"Kalau saat matahari tertutup total tidak masalah. Namun ketika matahari muncul kembali dengan intensitas cahaya yang tinggi dan pupil mata kita tidak siap, itu yang bahaya," terangnya.
Bintoro menjelaskan, alat bantu penglihatan yang baik adalah yang mampu mereduksi cahaya hingga 100 ribu kali.
Akibat yang ditimbulkan dengan melihat gerhana matahari dengan cara salah yang paling parah memanglah kebutaan atau terkadang pengelihatan juga menjadi kabur.
"Gangguan pengelihatan ini tidak terjadi secara langsung setelah melihat gerhana, namun bisa terjadi berhari-hari hingga berminggu-minggu setelahnya," paparnya.
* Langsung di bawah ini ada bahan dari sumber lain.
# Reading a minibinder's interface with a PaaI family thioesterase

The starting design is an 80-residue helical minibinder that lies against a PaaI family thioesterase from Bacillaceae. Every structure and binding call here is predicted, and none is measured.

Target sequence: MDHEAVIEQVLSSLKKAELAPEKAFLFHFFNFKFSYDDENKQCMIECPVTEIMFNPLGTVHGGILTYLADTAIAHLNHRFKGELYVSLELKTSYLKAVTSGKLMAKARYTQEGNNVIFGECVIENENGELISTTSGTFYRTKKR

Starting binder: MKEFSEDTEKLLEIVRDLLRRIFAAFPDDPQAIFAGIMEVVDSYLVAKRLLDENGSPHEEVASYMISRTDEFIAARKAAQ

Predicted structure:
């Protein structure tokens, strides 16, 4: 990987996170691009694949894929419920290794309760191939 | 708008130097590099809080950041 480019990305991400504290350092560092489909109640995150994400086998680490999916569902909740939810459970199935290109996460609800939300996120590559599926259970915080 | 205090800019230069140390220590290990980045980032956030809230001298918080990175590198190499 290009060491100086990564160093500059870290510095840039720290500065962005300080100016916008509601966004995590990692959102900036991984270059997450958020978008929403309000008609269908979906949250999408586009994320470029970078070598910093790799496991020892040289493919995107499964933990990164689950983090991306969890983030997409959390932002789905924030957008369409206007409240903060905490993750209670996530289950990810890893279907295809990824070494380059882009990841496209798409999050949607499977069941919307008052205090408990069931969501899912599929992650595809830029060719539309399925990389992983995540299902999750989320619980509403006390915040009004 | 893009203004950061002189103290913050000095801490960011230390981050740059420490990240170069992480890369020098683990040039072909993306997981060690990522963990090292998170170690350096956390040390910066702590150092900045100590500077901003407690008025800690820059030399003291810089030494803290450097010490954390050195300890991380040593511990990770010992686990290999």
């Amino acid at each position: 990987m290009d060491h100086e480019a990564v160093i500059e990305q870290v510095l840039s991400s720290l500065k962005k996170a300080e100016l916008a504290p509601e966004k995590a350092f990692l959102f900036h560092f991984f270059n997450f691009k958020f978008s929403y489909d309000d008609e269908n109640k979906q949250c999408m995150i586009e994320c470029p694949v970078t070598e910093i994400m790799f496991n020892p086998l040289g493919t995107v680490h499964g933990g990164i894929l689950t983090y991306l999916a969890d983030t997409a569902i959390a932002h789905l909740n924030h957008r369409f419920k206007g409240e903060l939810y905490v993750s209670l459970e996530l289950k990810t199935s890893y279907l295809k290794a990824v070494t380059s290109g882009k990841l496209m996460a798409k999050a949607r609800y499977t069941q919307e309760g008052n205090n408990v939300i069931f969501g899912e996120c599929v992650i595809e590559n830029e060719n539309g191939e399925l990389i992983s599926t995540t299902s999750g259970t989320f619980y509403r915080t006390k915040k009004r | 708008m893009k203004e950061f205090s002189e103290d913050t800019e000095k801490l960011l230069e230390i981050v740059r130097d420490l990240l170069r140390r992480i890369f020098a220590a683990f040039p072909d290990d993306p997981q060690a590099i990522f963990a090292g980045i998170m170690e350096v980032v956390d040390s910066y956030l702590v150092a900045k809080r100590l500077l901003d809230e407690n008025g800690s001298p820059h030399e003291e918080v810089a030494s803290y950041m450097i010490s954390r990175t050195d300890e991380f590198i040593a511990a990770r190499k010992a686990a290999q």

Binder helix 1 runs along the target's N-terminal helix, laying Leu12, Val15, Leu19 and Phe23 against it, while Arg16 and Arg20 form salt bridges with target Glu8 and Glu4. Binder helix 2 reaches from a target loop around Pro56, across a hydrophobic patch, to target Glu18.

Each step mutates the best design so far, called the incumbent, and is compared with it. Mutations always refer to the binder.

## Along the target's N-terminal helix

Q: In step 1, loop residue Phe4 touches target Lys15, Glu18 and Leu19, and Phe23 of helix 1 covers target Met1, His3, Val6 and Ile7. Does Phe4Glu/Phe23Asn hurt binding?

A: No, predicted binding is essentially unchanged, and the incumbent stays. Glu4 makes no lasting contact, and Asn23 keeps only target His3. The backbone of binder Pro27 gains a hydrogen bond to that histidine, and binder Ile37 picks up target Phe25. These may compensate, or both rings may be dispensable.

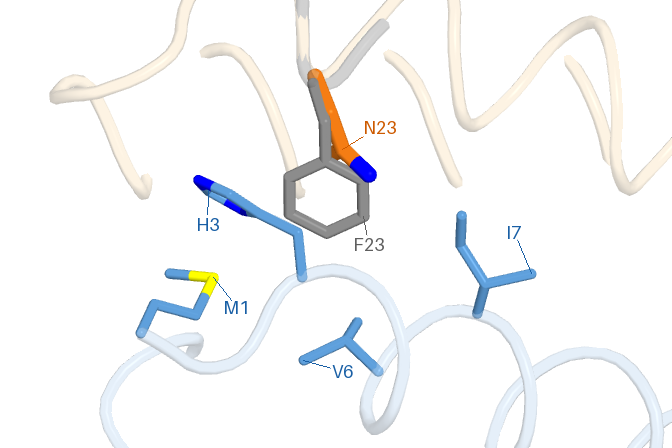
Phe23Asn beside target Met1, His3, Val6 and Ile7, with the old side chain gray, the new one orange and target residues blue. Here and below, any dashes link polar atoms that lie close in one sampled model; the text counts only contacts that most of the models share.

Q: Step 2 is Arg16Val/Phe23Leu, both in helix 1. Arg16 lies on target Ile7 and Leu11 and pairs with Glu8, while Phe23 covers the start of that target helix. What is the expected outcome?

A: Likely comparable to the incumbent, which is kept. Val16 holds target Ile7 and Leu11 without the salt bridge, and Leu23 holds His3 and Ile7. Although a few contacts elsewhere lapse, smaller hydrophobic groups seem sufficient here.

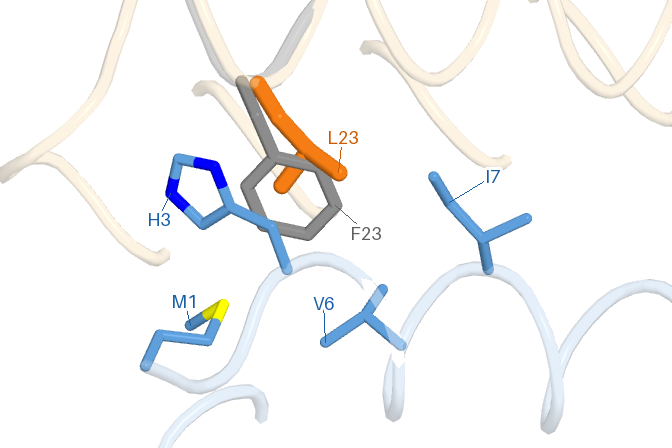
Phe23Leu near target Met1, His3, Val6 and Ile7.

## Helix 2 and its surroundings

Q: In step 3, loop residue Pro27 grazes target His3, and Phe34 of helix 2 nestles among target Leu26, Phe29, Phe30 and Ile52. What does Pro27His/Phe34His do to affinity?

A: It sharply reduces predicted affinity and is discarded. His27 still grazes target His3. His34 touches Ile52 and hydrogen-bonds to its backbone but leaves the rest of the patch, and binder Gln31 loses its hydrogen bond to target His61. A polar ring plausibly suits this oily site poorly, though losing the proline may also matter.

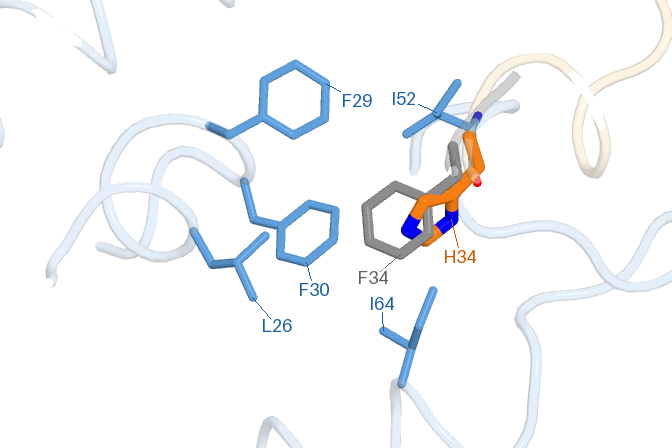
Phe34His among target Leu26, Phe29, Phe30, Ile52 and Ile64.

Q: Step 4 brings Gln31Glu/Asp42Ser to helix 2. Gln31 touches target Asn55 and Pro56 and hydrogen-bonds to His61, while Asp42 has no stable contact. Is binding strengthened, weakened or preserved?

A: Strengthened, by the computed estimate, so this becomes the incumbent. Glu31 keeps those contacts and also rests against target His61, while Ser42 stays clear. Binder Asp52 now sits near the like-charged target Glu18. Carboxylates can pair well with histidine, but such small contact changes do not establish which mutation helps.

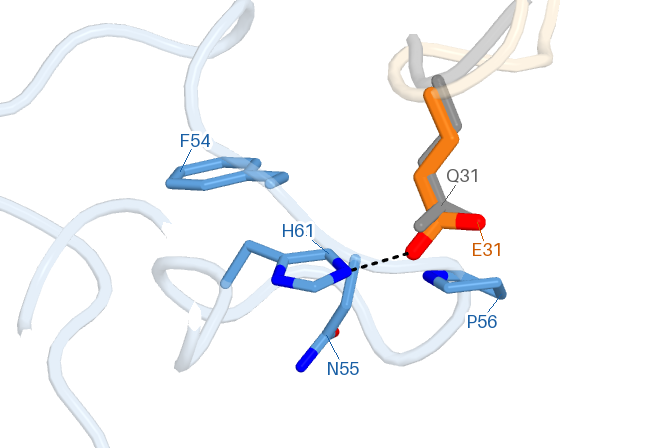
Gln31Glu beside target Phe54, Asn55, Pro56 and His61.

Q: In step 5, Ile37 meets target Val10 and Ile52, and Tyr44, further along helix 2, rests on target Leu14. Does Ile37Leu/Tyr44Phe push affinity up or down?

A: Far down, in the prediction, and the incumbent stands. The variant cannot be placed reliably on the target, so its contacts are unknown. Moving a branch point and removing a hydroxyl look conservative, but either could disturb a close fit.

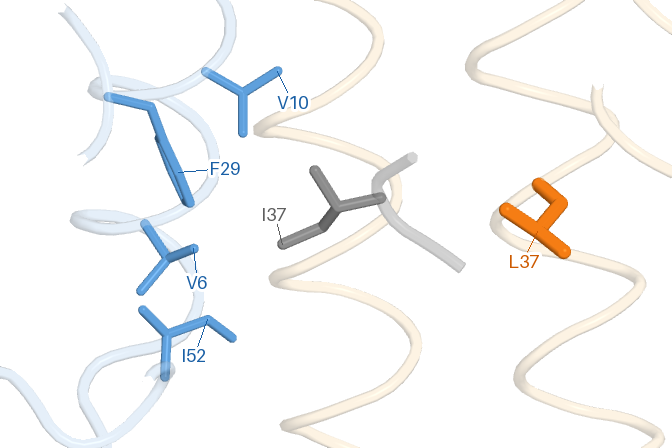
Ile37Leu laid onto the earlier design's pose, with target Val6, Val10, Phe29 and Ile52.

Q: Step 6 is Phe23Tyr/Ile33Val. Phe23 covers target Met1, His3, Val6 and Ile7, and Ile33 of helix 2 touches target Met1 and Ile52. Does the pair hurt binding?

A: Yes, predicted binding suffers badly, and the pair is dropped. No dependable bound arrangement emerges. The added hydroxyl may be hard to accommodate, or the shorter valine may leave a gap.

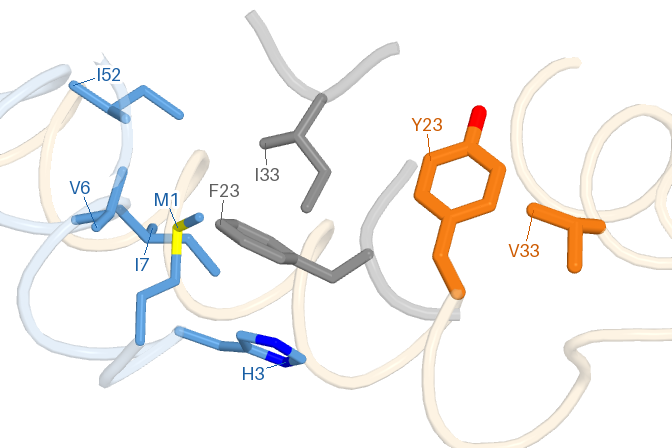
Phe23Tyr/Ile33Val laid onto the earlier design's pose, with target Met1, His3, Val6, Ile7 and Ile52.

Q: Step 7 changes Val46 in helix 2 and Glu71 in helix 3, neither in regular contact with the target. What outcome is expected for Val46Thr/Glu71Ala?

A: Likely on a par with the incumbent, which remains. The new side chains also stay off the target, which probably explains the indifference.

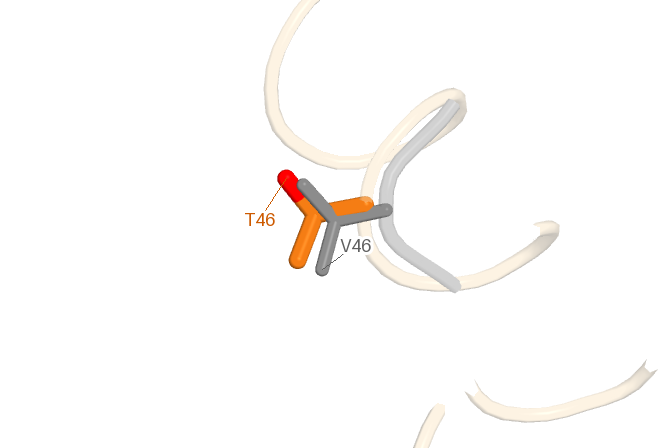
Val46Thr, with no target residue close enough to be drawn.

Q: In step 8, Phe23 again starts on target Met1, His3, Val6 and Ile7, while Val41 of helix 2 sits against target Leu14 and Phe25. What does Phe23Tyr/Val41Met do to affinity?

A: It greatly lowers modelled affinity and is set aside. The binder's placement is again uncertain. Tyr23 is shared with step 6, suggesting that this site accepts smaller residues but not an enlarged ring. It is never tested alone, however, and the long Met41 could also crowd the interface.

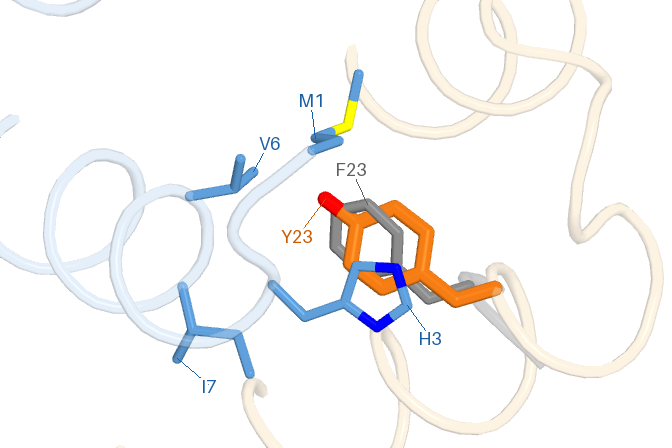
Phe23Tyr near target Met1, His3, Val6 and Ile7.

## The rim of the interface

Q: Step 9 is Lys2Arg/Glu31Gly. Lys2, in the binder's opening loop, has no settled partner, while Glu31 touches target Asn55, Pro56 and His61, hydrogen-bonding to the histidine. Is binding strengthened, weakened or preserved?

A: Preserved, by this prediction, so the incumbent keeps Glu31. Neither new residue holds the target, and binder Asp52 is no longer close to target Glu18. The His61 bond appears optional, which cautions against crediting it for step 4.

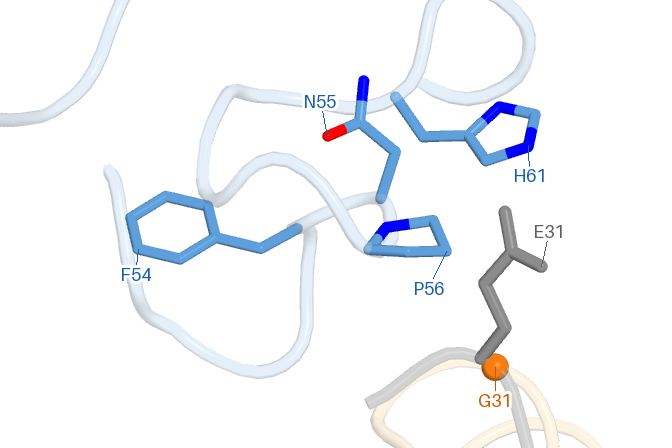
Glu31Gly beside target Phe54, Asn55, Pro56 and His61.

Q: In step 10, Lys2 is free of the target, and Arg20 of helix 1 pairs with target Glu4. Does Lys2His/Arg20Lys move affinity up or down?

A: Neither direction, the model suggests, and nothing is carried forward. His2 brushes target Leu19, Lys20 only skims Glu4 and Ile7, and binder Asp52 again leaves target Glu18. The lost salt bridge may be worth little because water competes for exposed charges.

GMT ini sendiri melewati beberapa lokasi di Indonesia di antaranya Sumatera Selatan, Kalimantan Selatan, Sulawesi Tengah, dan Maluku Utara.
Di kota Surabaya hanya dapat menyaksikan gerhana matahari sebagian.
Beberapa mahasiswa ITS dibantu dosen Fisika nantinya juga akan melakukan pengamatan di Kenjeran Park Surabaya.
"Harapan saya untuk seluruh masyarakat, jangan melewatkan fenomena ini dan bisa mengambil hikmah yang mendalam dari kejadian alam ini," katanya.